三三两两的学生围在不远处,小声议论著,目光里满是关切,没人敢贸然上前触碰,只敢远远出声询问,生怕帮倒忙。
嘈杂又善意的问询环绕在耳边。
安卿鱼缓了好几秒,才勉强压下喉咙口翻涌的腥甜与剧烈咳嗽。
他微微抬眼,长长的睫毛还在轻轻颤抖,呼吸依旧不稳,却还是勉强牵出一点极淡的笑意,对著围过来关心的同学们轻轻摇了摇头,声音沙哑虚弱:
“我没事……谢谢大家。”
“老毛病了,不碍事,不用麻烦校医。”
话音刚落,周遭温和的空气骤然泛起一丝微不可察的阴冷滯涩。
旁人无从察觉,可林祈昼的神色却在瞬间剧变,眼底温柔尽数褪去,覆上一层刺骨的凝重。
“快离开学校!”
林祈昼语速极快,声音压得极低,带著从未有过的急促紧绷。
不等眾人反应,他抬手一把从曹渊手中接过轮椅扶手,指尖扣得紧实,猛地调转方向。
轮椅滚轮在地面划出急促的轻响,带著巨大的惯性,朝著宿舍楼外极速衝去。
身后一眾还想关切追问的学生,话音全都卡在喉咙里。
此时的安卿鱼,已经再也撑不住脸上的平静。
他感觉脑子里像是有无数根细针,原本沉寂的神魂旧伤被彻底引爆,剧烈的眩晕与撕裂般的头痛席捲全身,像是有无数细碎的杂音、诡异的呢喃,正疯狂蚕食他的理智。
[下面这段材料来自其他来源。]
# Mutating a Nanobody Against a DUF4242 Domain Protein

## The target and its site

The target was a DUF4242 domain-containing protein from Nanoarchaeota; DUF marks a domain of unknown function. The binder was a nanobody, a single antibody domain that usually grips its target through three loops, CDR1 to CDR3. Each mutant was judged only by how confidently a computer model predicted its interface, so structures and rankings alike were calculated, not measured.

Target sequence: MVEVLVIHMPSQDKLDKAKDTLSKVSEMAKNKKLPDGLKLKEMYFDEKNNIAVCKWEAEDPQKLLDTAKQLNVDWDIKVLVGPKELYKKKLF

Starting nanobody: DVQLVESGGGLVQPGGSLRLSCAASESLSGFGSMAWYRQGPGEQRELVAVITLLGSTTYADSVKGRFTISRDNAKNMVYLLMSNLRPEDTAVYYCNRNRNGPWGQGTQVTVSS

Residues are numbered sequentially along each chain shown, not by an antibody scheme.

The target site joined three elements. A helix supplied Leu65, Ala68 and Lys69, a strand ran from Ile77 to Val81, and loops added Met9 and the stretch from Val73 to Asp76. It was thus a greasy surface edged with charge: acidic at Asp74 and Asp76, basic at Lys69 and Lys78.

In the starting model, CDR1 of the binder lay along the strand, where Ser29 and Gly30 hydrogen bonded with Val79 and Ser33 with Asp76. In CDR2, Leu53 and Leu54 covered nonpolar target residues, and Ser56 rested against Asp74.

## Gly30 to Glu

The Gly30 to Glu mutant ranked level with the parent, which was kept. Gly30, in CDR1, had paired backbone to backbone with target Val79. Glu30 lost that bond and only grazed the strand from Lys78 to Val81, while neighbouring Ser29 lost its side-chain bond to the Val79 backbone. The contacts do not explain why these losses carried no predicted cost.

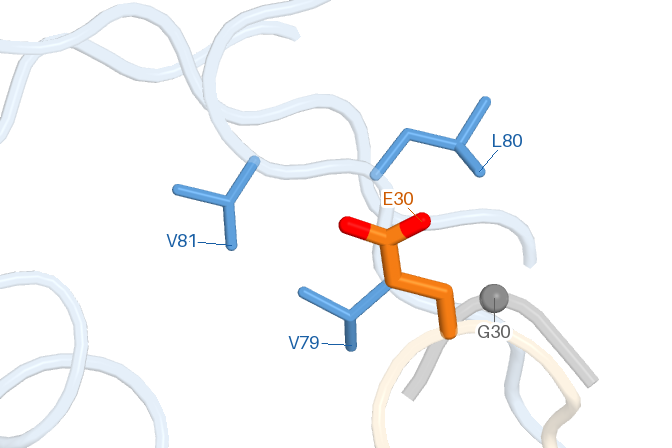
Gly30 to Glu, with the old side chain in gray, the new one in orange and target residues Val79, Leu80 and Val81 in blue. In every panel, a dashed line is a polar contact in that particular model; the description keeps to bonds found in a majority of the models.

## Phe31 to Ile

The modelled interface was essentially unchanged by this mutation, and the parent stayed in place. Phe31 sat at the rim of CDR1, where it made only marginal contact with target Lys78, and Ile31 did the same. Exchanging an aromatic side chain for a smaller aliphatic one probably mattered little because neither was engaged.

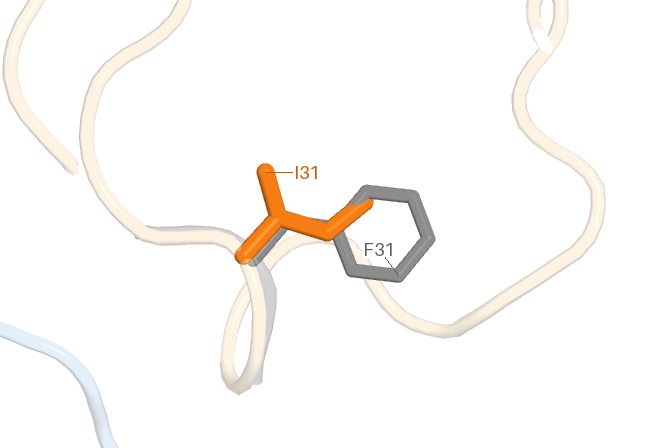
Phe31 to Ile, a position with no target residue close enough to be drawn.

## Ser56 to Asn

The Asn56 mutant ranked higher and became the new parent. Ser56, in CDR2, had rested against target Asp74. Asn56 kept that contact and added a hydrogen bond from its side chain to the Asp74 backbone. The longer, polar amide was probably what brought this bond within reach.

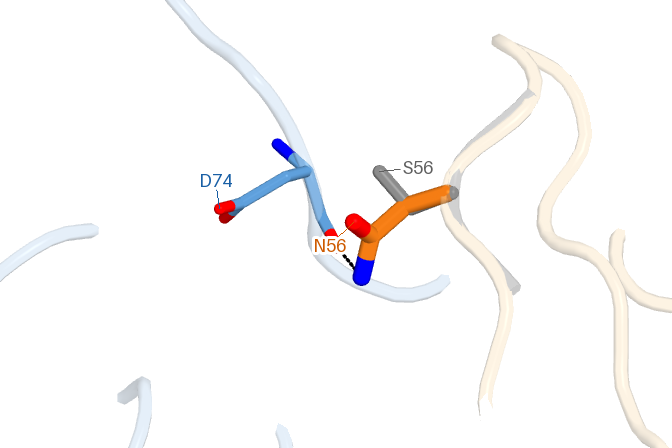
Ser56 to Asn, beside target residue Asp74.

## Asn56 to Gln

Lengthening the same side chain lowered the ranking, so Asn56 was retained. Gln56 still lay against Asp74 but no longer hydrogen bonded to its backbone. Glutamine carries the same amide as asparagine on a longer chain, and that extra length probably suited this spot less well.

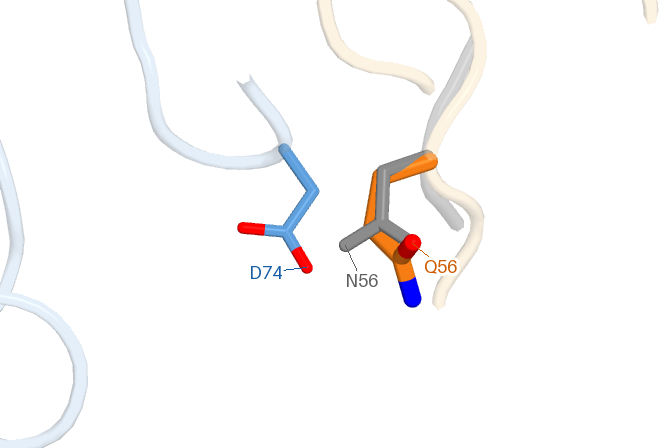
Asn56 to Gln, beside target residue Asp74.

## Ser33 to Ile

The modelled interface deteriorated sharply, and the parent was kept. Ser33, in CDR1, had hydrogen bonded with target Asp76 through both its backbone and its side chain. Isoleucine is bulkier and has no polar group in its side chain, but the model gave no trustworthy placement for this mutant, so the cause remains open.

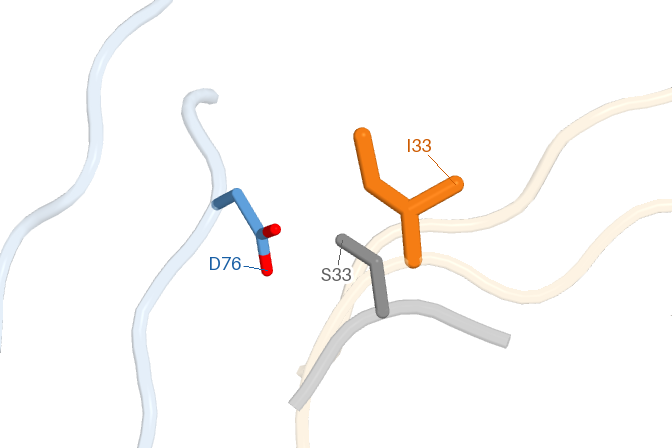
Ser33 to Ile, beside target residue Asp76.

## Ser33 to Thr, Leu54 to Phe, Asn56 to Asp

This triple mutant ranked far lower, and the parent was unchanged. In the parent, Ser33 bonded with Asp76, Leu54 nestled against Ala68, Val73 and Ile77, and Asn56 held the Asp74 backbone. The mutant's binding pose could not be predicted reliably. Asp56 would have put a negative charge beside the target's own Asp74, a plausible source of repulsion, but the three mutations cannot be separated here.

他死死咬著牙,抬手用力捂住两侧太阳穴,指腹狠狠按压著头骨,指尖泛白用力到发青。
眉头死死拧成一团,额角瞬间渗出层层细密冷汗,苍白的脸颊彻底褪去血色,连下頜线都绷得发紧,极致的痛苦让他浑身控制不住轻颤,喉咙里压抑著细碎的闷哼,连睁眼都变得艰难。
就在他意识即將涣散、身体快要失控震颤的瞬间。
林祈昼垂在身侧的指尖轻轻一抬。
一缕极淡、近乎透明的细碎银光从他掌心溢出,无声无息覆上安卿鱼的周身。
没有惊天动地的异象,没有刺眼的光芒,只有一抹温柔又霸道的时间规则悄然笼罩。
下一秒。
安卿鱼所有的动作骤然定格。
紧皱的眉眼、紧绷的下頜、捂在头上的双手、微微颤抖的脊背,尽数僵在原地。
他极致痛苦的神情被稳稳锁死,连呼吸的频率都被瞬间抚平,神魂深处疯狂侵蚀的虚空杂音、撕裂般的头痛,尽数被隔绝暂停。
周遭的风停了、人声静了、飘落的树叶悬在半空,整片小范围时空陷入死寂凝滯。
唯有林祈昼、林七夜、曹渊三人依旧可以自由行动。